Comparison of coagulopathy evoked by viral hemorrhagic fever and COVID-19. In the typical course of severe viral hemorrhagic fever, the significant suppression in adaptive immune system along with the abrupt activation in the coagulation system is induced initially which immediately turns to the consumptive coagulopathy phase. As a result, hemorrhage is the main phenotype in the late phase. In contrast, the activation in coagulation is mainly localized in the lung in COVID-19, and the systemic thrombotic phase lasts longer. The consumptive coagulation disorder is seen in limited cases even in a late phase.

Fig. 2

Pathogenesis of COVID-19-associated coagulopathy.
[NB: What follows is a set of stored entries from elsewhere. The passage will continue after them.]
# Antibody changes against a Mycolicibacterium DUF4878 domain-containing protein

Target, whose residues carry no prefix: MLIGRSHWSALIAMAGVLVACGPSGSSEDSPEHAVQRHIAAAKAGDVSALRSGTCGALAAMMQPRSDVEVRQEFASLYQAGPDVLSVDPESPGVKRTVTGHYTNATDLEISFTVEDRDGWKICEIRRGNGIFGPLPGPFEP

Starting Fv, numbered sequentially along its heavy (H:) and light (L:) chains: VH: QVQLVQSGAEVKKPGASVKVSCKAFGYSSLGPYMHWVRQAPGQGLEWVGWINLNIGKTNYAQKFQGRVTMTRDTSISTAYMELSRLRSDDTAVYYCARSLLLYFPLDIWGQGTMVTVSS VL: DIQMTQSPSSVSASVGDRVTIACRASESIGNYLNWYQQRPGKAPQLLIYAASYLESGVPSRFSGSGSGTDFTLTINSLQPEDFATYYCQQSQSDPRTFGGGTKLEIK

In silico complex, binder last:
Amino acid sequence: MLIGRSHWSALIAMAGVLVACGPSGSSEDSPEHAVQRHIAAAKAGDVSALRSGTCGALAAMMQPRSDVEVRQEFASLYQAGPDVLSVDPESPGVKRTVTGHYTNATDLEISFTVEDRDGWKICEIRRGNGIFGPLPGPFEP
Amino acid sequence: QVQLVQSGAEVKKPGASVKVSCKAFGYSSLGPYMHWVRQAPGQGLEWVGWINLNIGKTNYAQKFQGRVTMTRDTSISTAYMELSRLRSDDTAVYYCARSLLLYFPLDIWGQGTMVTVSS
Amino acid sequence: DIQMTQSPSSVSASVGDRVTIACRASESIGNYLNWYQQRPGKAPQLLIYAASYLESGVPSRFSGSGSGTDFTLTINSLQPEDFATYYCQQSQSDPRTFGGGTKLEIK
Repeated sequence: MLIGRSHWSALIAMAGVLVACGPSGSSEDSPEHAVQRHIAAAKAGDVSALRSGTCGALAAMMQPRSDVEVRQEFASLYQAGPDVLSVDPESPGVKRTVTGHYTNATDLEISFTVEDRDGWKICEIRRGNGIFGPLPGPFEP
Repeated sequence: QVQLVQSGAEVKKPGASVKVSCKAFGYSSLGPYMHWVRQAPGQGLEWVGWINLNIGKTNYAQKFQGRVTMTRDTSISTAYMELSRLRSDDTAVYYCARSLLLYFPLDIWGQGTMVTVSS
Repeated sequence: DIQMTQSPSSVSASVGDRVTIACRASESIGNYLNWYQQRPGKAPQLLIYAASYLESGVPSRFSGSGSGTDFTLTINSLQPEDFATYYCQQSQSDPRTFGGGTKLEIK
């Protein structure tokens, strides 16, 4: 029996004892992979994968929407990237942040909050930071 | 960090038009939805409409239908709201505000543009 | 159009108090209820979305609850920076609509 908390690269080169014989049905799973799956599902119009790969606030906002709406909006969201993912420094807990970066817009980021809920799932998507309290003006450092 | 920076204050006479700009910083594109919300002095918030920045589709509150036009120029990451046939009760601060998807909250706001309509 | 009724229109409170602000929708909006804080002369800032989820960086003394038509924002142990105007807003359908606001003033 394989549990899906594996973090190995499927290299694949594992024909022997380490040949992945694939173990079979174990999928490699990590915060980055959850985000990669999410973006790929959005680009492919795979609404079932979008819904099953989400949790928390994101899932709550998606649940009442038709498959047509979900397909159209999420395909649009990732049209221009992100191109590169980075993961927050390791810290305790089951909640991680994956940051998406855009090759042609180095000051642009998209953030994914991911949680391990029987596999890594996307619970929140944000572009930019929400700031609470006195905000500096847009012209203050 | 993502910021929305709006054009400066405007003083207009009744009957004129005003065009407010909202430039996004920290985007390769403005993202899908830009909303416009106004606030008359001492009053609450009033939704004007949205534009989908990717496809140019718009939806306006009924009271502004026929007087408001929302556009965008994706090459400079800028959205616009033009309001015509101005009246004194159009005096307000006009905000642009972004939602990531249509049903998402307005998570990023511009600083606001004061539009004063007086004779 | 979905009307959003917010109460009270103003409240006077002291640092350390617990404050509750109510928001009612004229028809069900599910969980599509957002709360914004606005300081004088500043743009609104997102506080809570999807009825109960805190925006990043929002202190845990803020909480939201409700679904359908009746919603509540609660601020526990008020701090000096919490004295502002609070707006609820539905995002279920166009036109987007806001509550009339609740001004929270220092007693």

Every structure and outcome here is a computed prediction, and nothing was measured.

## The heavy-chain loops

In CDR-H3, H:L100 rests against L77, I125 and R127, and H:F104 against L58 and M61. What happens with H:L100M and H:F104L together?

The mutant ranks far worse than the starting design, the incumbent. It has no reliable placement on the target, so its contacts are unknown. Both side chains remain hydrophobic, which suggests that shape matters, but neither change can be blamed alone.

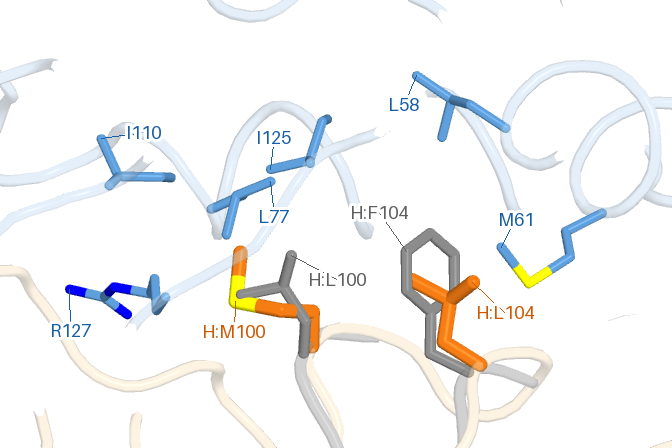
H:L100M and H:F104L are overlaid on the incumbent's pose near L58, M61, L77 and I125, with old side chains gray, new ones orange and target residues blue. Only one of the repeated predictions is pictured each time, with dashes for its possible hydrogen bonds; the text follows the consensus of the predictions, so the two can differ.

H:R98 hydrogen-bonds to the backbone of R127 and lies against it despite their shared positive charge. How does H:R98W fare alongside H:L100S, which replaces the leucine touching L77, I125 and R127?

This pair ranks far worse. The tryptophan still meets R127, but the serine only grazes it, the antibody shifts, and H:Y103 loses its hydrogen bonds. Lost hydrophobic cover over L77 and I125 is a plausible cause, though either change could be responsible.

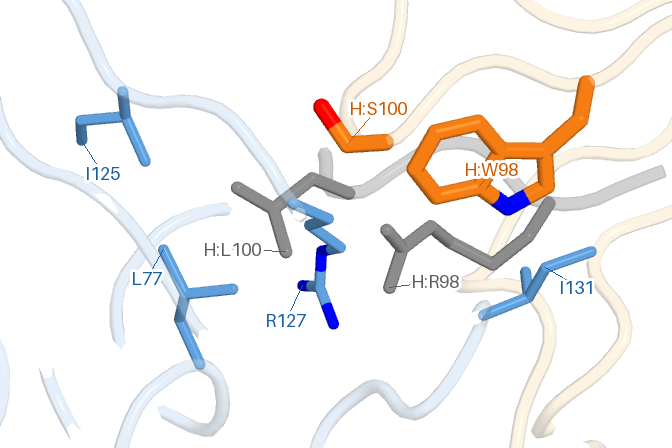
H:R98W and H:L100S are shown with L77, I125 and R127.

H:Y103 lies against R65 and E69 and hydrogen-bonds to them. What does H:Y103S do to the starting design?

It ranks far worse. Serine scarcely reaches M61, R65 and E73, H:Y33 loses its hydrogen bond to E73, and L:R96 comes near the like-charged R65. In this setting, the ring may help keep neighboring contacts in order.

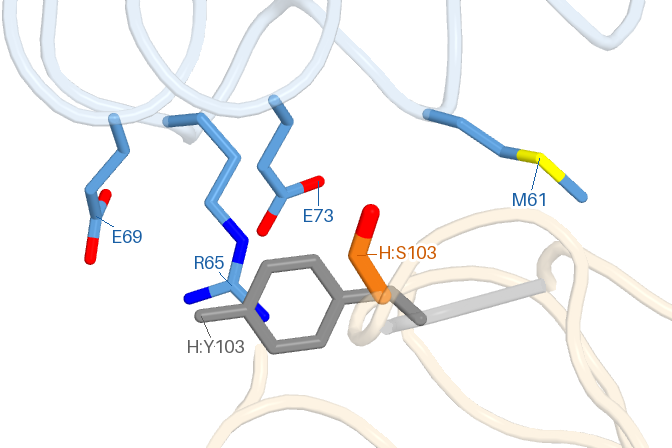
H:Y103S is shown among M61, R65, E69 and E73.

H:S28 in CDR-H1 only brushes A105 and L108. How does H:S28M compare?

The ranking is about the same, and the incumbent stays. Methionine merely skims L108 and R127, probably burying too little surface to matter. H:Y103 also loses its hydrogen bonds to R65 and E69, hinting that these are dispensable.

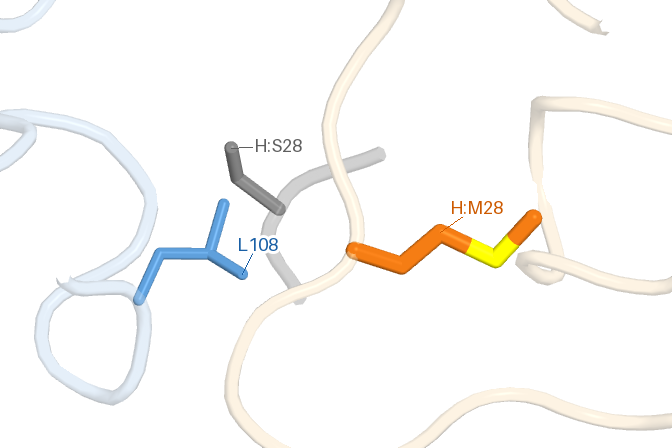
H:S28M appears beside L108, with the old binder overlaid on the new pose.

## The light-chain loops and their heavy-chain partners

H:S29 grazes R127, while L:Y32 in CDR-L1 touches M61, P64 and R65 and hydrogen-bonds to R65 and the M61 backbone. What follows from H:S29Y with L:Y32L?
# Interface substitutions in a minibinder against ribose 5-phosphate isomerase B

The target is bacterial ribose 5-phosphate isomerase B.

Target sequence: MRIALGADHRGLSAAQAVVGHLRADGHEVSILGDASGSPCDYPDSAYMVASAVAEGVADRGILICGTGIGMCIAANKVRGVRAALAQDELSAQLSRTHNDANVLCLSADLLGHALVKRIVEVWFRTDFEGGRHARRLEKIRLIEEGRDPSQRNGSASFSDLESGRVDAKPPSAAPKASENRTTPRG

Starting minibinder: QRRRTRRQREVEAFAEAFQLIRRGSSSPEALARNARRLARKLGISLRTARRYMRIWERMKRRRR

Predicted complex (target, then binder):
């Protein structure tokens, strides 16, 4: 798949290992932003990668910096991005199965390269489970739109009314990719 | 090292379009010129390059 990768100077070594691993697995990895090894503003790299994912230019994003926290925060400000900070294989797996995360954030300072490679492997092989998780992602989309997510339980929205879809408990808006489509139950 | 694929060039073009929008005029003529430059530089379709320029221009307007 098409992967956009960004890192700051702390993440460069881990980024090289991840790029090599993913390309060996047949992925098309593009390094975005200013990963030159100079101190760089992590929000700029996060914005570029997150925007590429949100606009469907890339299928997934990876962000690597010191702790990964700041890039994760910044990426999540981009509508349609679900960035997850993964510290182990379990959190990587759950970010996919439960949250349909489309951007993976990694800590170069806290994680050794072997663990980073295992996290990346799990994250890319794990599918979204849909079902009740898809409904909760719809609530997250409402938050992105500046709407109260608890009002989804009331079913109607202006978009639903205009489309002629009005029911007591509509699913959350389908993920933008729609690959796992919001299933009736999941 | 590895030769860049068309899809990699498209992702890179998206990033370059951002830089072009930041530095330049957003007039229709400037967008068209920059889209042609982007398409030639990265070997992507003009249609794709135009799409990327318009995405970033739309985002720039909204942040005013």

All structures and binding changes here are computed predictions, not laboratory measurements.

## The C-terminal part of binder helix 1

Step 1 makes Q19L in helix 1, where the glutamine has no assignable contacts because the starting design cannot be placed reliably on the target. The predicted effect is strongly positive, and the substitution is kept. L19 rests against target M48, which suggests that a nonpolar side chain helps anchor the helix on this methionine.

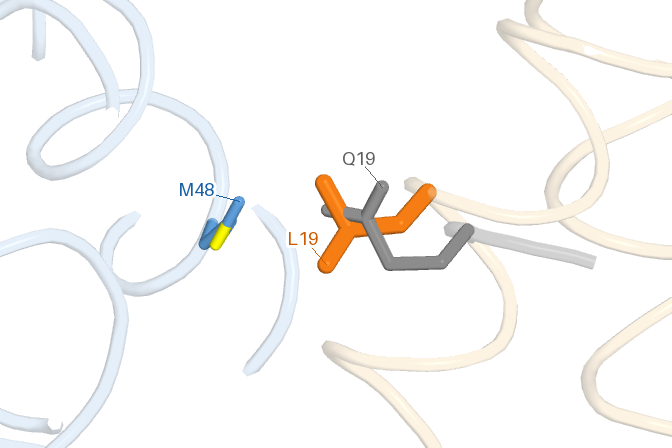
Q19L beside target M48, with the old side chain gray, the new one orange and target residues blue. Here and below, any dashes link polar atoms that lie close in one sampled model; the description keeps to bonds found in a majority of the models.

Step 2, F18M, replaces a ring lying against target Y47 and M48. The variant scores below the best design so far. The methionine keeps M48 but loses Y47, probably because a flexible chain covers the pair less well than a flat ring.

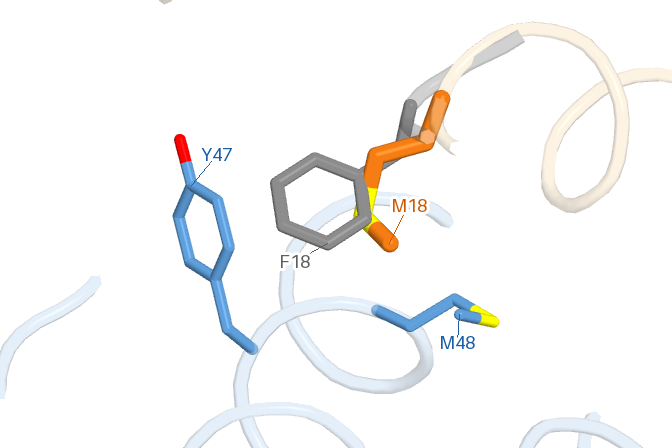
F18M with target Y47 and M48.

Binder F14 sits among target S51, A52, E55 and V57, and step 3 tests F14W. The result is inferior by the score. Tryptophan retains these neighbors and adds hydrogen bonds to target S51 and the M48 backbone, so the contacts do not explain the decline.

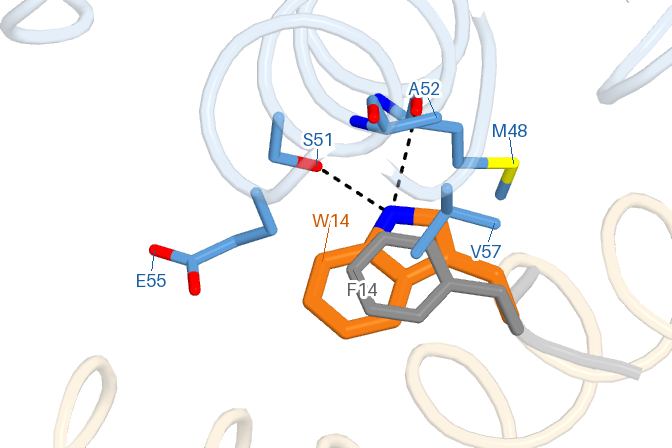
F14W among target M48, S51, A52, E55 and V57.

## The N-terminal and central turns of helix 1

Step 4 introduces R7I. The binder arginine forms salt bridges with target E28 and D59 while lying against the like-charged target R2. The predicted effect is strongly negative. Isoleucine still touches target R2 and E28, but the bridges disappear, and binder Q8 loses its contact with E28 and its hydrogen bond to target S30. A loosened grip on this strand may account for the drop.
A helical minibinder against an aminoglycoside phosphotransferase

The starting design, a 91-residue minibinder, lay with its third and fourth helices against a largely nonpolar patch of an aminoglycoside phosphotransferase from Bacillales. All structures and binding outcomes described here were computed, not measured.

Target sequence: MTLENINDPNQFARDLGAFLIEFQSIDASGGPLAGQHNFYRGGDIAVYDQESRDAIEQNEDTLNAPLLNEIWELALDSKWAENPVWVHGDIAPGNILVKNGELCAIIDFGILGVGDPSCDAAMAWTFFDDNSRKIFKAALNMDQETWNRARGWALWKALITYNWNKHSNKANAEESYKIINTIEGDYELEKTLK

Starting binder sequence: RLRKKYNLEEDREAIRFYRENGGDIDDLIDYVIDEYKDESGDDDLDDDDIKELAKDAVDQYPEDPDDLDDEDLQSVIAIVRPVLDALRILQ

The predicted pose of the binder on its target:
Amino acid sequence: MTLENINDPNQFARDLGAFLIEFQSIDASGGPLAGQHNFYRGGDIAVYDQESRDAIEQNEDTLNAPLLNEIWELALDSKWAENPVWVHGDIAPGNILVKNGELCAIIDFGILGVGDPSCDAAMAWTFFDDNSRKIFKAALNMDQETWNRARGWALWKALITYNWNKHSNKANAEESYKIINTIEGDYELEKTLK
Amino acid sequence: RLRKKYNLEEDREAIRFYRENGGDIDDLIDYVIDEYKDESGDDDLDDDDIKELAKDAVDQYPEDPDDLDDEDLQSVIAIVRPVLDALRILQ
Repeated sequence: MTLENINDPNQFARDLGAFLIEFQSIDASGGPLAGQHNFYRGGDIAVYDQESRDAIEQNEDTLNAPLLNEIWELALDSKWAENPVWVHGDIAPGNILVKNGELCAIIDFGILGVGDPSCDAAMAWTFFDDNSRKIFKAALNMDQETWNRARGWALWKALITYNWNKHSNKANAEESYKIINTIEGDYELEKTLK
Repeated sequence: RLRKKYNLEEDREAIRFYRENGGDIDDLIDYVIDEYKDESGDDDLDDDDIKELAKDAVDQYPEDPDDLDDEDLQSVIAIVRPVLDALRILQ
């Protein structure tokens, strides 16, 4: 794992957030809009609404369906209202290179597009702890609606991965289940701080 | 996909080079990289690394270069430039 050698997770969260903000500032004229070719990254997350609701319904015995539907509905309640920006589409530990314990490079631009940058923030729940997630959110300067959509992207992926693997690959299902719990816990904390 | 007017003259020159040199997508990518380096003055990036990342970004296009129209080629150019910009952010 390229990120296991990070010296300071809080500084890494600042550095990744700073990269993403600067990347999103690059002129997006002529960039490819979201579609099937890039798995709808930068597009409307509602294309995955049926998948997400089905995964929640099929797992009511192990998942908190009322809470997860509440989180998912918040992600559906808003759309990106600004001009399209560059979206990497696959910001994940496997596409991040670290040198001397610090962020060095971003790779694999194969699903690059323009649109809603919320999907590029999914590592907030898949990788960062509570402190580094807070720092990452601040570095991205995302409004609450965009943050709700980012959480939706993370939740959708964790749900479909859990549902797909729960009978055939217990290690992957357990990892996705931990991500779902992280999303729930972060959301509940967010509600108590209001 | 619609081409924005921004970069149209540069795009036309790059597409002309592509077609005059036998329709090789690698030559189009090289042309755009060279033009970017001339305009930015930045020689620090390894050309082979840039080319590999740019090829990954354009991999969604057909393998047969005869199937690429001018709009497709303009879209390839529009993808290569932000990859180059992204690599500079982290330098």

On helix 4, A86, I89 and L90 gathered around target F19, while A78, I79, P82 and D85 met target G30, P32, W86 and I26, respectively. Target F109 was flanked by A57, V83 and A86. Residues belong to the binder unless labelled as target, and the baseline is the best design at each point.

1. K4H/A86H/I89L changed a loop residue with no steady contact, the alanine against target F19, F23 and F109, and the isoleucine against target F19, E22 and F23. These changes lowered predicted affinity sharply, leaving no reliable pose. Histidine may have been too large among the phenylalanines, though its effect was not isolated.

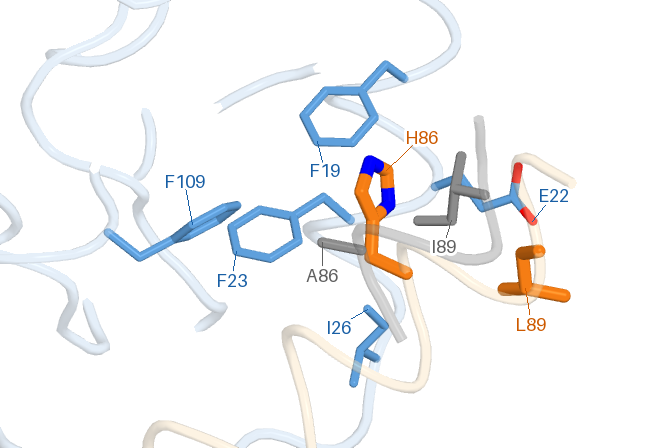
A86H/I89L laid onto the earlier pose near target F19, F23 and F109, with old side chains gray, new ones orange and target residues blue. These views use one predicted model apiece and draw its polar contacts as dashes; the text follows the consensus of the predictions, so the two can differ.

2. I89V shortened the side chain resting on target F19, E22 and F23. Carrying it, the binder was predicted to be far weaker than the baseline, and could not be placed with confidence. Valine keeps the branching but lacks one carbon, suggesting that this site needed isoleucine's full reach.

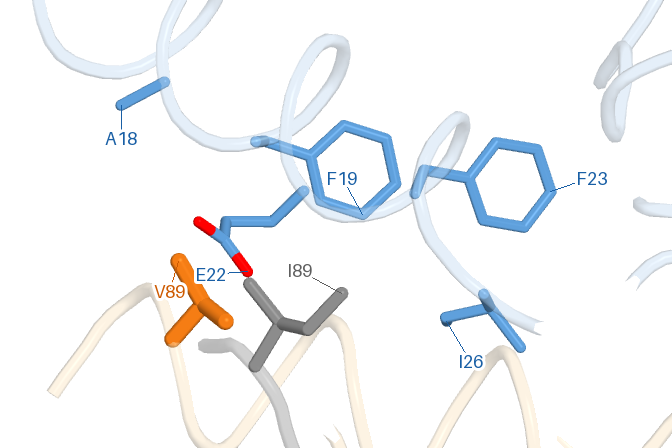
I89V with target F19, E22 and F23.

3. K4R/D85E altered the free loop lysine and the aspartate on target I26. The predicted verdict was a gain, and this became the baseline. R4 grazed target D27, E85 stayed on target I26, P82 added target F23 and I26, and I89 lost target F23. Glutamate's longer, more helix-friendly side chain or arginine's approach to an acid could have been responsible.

Severe acute respiratory syndrome coronavirus 2 (SARS-CoV-2) directly infects macrophages/monocytes, which provoke inflammation and thrombosis by releasing proinflammatory cytokines, such as tumor necrosis factor (TNF)-α, interleukin (IL) 1β and IL6, and expressing tissue factor (TF). Activated neutrophils eject neutrophil extracellular traps (NETs) and disrupt the antithrombogenicity by damaging glycocalyx. Thrombin is the central mediator that activates endothelial cells, elicits a proinflammatory reaction, prothrombotic change, and activates platelet aggregation. SARS-CoV-2 also infects endothelial cell through binding to angiotensin converting enzyme 2 (ACE2) and stimulates the release of factor VIII, VWF, and angiopoietin 2 (Ang2). EC, endothelial cell; MPO, myeloperoxidase; PAI-1, plasminogen activator inhibitor 1; VWF, von Willebrand factor.

Fig. 3

Pathogenesis of viral hemorrhagic fever. Infected dendritic cells and macrophages lose their ability to produce type I interferon (IFN) sufficiently and lymphocytes fall into cell death. Inappropriate dendritic cell function causes a perturbation in the innate immune system that leads to increased vascular permeability. Furthermore, the replicated viruses disseminate throughout the body and induce a variety of systemic reactions, such as dysfunction of the visceral parenchymal cells, platelet disability, and coagulopathy which lead to disseminated intravascular coagulation leading to uncontrolled hemorrhage. EC, endothelial cell; IFN, interferon; IL, interleukin; MCP-1, monocyte chemoattractant protein 1; NETs, neutrophil extracellular traps; PAR-1, protease activated receptor 1; TF, tissue factor.